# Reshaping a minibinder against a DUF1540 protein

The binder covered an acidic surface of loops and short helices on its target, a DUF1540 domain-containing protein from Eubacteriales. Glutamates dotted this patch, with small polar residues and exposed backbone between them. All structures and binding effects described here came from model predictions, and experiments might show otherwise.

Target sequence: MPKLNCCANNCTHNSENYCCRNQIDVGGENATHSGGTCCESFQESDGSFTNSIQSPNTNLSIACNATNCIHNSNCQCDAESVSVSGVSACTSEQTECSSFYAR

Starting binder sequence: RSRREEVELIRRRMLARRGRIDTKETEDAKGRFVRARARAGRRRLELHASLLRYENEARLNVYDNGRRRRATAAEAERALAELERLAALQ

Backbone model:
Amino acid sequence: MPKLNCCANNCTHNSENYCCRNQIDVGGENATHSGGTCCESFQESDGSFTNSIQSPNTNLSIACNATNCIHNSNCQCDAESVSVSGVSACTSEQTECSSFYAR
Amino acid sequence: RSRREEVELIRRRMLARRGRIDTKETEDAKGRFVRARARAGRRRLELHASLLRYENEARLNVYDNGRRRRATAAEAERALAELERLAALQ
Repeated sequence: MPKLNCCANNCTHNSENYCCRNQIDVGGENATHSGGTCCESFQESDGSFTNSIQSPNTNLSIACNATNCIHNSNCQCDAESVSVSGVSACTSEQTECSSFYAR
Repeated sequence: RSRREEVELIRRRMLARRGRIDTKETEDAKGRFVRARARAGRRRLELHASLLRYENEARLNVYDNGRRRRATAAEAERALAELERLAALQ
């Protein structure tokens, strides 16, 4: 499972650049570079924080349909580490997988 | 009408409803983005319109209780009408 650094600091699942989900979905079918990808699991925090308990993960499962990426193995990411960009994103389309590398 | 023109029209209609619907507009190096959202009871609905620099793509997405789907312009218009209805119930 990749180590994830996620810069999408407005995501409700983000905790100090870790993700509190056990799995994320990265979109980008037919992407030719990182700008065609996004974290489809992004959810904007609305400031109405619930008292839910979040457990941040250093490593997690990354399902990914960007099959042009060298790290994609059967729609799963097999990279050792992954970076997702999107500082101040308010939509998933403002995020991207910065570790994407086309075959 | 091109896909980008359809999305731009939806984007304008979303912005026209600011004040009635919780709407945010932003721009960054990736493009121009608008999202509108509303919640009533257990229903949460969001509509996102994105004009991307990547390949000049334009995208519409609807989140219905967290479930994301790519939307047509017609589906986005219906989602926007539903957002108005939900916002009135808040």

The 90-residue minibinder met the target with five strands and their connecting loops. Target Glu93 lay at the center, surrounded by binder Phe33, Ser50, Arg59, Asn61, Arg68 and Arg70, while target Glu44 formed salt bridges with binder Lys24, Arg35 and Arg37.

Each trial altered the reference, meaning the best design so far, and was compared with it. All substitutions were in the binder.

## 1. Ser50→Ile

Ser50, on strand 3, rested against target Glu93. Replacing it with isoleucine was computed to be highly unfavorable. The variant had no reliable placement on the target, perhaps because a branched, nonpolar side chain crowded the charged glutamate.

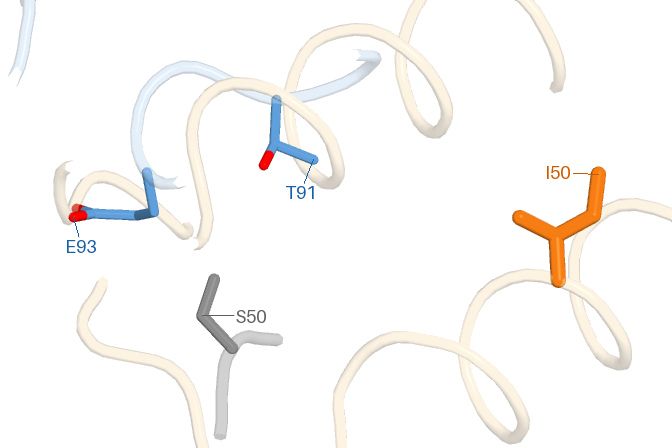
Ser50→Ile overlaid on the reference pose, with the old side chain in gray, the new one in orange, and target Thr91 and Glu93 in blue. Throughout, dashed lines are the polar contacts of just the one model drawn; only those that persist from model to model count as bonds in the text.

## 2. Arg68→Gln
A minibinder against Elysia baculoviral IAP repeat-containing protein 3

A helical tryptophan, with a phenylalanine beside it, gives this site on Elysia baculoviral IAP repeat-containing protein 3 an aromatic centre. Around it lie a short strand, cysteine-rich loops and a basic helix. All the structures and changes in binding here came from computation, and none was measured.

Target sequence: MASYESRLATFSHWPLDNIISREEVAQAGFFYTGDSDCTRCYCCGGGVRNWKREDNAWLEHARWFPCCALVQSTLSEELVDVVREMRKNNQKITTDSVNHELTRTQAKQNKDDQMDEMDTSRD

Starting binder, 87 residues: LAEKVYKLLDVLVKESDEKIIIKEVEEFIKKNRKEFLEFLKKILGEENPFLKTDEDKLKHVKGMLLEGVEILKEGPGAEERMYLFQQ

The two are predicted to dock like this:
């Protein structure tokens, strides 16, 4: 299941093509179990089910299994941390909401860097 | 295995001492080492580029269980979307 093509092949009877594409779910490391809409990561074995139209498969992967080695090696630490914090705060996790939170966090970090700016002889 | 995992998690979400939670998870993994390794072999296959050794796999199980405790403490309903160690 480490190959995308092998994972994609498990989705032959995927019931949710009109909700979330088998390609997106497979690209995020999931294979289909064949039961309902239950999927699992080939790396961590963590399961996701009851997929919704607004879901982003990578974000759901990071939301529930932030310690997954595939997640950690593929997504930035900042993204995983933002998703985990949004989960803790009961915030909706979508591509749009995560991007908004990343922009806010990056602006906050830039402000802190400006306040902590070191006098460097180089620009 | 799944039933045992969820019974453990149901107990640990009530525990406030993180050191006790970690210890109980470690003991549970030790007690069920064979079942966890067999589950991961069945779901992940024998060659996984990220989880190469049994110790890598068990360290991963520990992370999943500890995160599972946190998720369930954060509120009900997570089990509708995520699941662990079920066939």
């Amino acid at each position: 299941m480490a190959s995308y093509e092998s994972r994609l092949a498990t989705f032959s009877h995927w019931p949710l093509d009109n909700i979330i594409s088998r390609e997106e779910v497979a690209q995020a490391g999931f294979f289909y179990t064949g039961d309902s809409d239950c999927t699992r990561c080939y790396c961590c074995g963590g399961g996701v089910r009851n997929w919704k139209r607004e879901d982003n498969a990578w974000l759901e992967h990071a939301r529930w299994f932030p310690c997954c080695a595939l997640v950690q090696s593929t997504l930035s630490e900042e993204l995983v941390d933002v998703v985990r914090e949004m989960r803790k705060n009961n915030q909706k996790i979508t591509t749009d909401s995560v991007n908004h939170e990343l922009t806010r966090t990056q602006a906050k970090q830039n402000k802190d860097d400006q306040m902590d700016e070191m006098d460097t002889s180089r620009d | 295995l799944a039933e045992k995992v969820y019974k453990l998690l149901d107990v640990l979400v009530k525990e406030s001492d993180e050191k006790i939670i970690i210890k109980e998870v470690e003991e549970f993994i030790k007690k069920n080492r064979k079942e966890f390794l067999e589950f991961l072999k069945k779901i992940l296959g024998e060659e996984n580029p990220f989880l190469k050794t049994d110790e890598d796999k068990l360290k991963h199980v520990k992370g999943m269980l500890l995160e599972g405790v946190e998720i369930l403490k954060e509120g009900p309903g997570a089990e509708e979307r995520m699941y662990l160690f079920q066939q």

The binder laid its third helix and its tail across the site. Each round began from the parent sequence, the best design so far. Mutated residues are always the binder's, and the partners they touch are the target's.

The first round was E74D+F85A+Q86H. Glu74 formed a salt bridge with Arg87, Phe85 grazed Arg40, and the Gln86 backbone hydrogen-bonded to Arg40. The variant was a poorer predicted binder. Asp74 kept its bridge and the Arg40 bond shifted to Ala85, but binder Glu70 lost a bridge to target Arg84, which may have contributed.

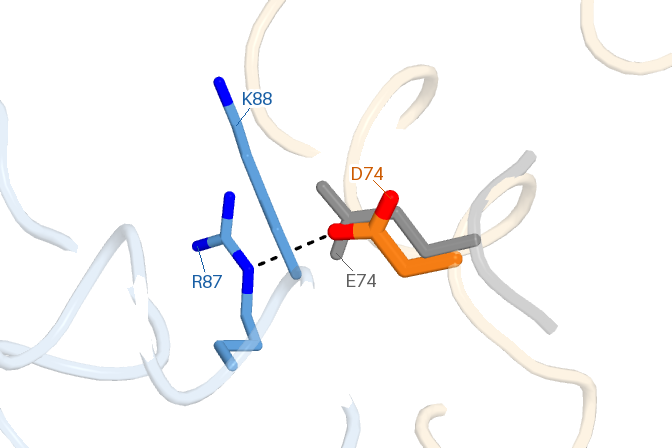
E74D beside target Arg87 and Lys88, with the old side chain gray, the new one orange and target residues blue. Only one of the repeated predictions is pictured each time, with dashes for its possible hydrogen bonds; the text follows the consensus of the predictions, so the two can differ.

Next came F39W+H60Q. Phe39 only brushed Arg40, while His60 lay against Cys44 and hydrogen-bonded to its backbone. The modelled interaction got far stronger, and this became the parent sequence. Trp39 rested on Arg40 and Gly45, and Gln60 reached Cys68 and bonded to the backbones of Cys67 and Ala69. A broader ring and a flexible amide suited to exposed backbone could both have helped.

--- About this exercise ---
Copy the entries exactly. No pictures.

--- The completed task ---
# Reshaping a minibinder against a DUF1540 protein

The binder covered an acidic surface of loops and short helices on its target, a DUF1540 domain-containing protein from Eubacteriales. Glutamates dotted this patch, with small polar residues and exposed backbone between them. All structures and binding effects described here came from model predictions, and experiments might show otherwise.

Target sequence: MPKLNCCANNCTHNSENYCCRNQIDVGGENATHSGGTCCESFQESDGSFTNSIQSPNTNLSIACNATNCIHNSNCQCDAESVSVSGVSACTSEQTECSSFYAR

Starting binder sequence: RSRREEVELIRRRMLARRGRIDTKETEDAKGRFVRARARAGRRRLELHASLLRYENEARLNVYDNGRRRRATAAEAERALAELERLAALQ

Backbone model:
Amino acid sequence: MPKLNCCANNCTHNSENYCCRNQIDVGGENATHSGGTCCESFQESDGSFTNSIQSPNTNLSIACNATNCIHNSNCQCDAESVSVSGVSACTSEQTECSSFYAR
Amino acid sequence: RSRREEVELIRRRMLARRGRIDTKETEDAKGRFVRARARAGRRRLELHASLLRYENEARLNVYDNGRRRRATAAEAERALAELERLAALQ
Repeated sequence: MPKLNCCANNCTHNSENYCCRNQIDVGGENATHSGGTCCESFQESDGSFTNSIQSPNTNLSIACNATNCIHNSNCQCDAESVSVSGVSACTSEQTECSSFYAR
Repeated sequence: RSRREEVELIRRRMLARRGRIDTKETEDAKGRFVRARARAGRRRLELHASLLRYENEARLNVYDNGRRRRATAAEAERALAELERLAALQ
């Protein structure tokens, strides 16, 4: 499972650049570079924080349909580490997988 | 009408409803983005319109209780009408 650094600091699942989900979905079918990808699991925090308990993960499962990426193995990411960009994103389309590398 | 023109029209209609619907507009190096959202009871609905620099793509997405789907312009218009209805119930 990749180590994830996620810069999408407005995501409700983000905790100090870790993700509190056990799995994320990265979109980008037919992407030719990182700008065609996004974290489809992004959810904007609305400031109405619930008292839910979040457990941040250093490593997690990354399902990914960007099959042009060298790290994609059967729609799963097999990279050792992954970076997702999107500082101040308010939509998933403002995020991207910065570790994407086309075959 | 091109896909980008359809999305731009939806984007304008979303912005026209600011004040009635919780709407945010932003721009960054990736493009121009608008999202509108509303919640009533257990229903949460969001509509996102994105004009991307990547390949000049334009995208519409609807989140219905967290479930994301790519939307047509017609589906986005219906989602926007539903957002108005939900916002009135808040």

The 90-residue minibinder met the target with five strands and their connecting loops. Target Glu93 lay at the center, surrounded by binder Phe33, Ser50, Arg59, Asn61, Arg68 and Arg70, while target Glu44 formed salt bridges with binder Lys24, Arg35 and Arg37.

Each trial altered the reference, meaning the best design so far, and was compared with it. All substitutions were in the binder.

## 1. Ser50→Ile

Ser50, on strand 3, rested against target Glu93. Replacing it with isoleucine was computed to be highly unfavorable. The variant had no reliable placement on the target, perhaps because a branched, nonpolar side chain crowded the charged glutamate.

Ser50→Ile overlaid on the reference pose, with the old side chain in gray, the new one in orange, and target Thr91 and Glu93 in blue. Throughout, dashed lines are the polar contacts of just the one model drawn; only those that persist from model to model count as bonds in the text.

## 2. Arg68→Gln
A minibinder against Elysia baculoviral IAP repeat-containing protein 3

A helical tryptophan, with a phenylalanine beside it, gives this site on Elysia baculoviral IAP repeat-containing protein 3 an aromatic centre. Around it lie a short strand, cysteine-rich loops and a basic helix. All the structures and changes in binding here came from computation, and none was measured.

Target sequence: MASYESRLATFSHWPLDNIISREEVAQAGFFYTGDSDCTRCYCCGGGVRNWKREDNAWLEHARWFPCCALVQSTLSEELVDVVREMRKNNQKITTDSVNHELTRTQAKQNKDDQMDEMDTSRD

Starting binder, 87 residues: LAEKVYKLLDVLVKESDEKIIIKEVEEFIKKNRKEFLEFLKKILGEENPFLKTDEDKLKHVKGMLLEGVEILKEGPGAEERMYLFQQ

The two are predicted to dock like this:
């Protein structure tokens, strides 16, 4: 299941093509179990089910299994941390909401860097 | 295995001492080492580029269980979307 093509092949009877594409779910490391809409990561074995139209498969992967080695090696630490914090705060996790939170966090970090700016002889 | 995992998690979400939670998870993994390794072999296959050794796999199980405790403490309903160690 480490190959995308092998994972994609498990989705032959995927019931949710009109909700979330088998390609997106497979690209995020999931294979289909064949039961309902239950999927699992080939790396961590963590399961996701009851997929919704607004879901982003990578974000759901990071939301529930932030310690997954595939997640950690593929997504930035900042993204995983933002998703985990949004989960803790009961915030909706979508591509749009995560991007908004990343922009806010990056602006906050830039402000802190400006306040902590070191006098460097180089620009 | 799944039933045992969820019974453990149901107990640990009530525990406030993180050191006790970690210890109980470690003991549970030790007690069920064979079942966890067999589950991961069945779901992940024998060659996984990220989880190469049994110790890598068990360290991963520990992370999943500890995160599972946190998720369930954060509120009900997570089990509708995520699941662990079920066939």
């Amino acid at each position: 299941m480490a190959s995308y093509e092998s994972r994609l092949a498990t989705f032959s009877h995927w019931p949710l093509d009109n909700i979330i594409s088998r390609e997106e779910v497979a690209q995020a490391g999931f294979f289909y179990t064949g039961d309902s809409d239950c999927t699992r990561c080939y790396c961590c074995g963590g399961g996701v089910r009851n997929w919704k139209r607004e879901d982003n498969a990578w974000l759901e992967h990071a939301r529930w299994f932030p310690c997954c080695a595939l997640v950690q090696s593929t997504l930035s630490e900042e993204l995983v941390d933002v998703v985990r914090e949004m989960r803790k705060n009961n915030q909706k996790i979508t591509t749009d909401s995560v991007n908004h939170e990343l922009t806010r966090t990056q602006a906050k970090q830039n402000k802190d860097d400006q306040m902590d700016e070191m006098d460097t002889s180089r620009d | 295995l799944a039933e045992k995992v969820y019974k453990l998690l149901d107990v640990l979400v009530k525990e406030s001492d993180e050191k006790i939670i970690i210890k109980e998870v470690e003991e549970f993994i030790k007690k069920n080492r064979k079942e966890f390794l067999e589950f991961l072999k069945k779901i992940l296959g024998e060659e996984n580029p990220f989880l190469k050794t049994d110790e890598d796999k068990l360290k991963h199980v520990k992370g999943m269980l500890l995160e599972g405790v946190e998720i369930l403490k954060e509120g009900p309903g997570a089990e509708e979307r995520m699941y662990l160690f079920q066939q």

The binder laid its third helix and its tail across the site. Each round began from the parent sequence, the best design so far. Mutated residues are always the binder's, and the partners they touch are the target's.

The first round was E74D+F85A+Q86H. Glu74 formed a salt bridge with Arg87, Phe85 grazed Arg40, and the Gln86 backbone hydrogen-bonded to Arg40. The variant was a poorer predicted binder. Asp74 kept its bridge and the Arg40 bond shifted to Ala85, but binder Glu70 lost a bridge to target Arg84, which may have contributed.

E74D beside target Arg87 and Lys88, with the old side chain gray, the new one orange and target residues blue. Only one of the repeated predictions is pictured each time, with dashes for its possible hydrogen bonds; the text follows the consensus of the predictions, so the two can differ.

Next came F39W+H60Q. Phe39 only brushed Arg40, while His60 lay against Cys44 and hydrogen-bonded to its backbone. The modelled interaction got far stronger, and this became the parent sequence. Trp39 rested on Arg40 and Gly45, and Gln60 reached Cys68 and bonded to the backbones of Cys67 and Ala69. A broader ring and a flexible amide suited to exposed backbone could both have helped.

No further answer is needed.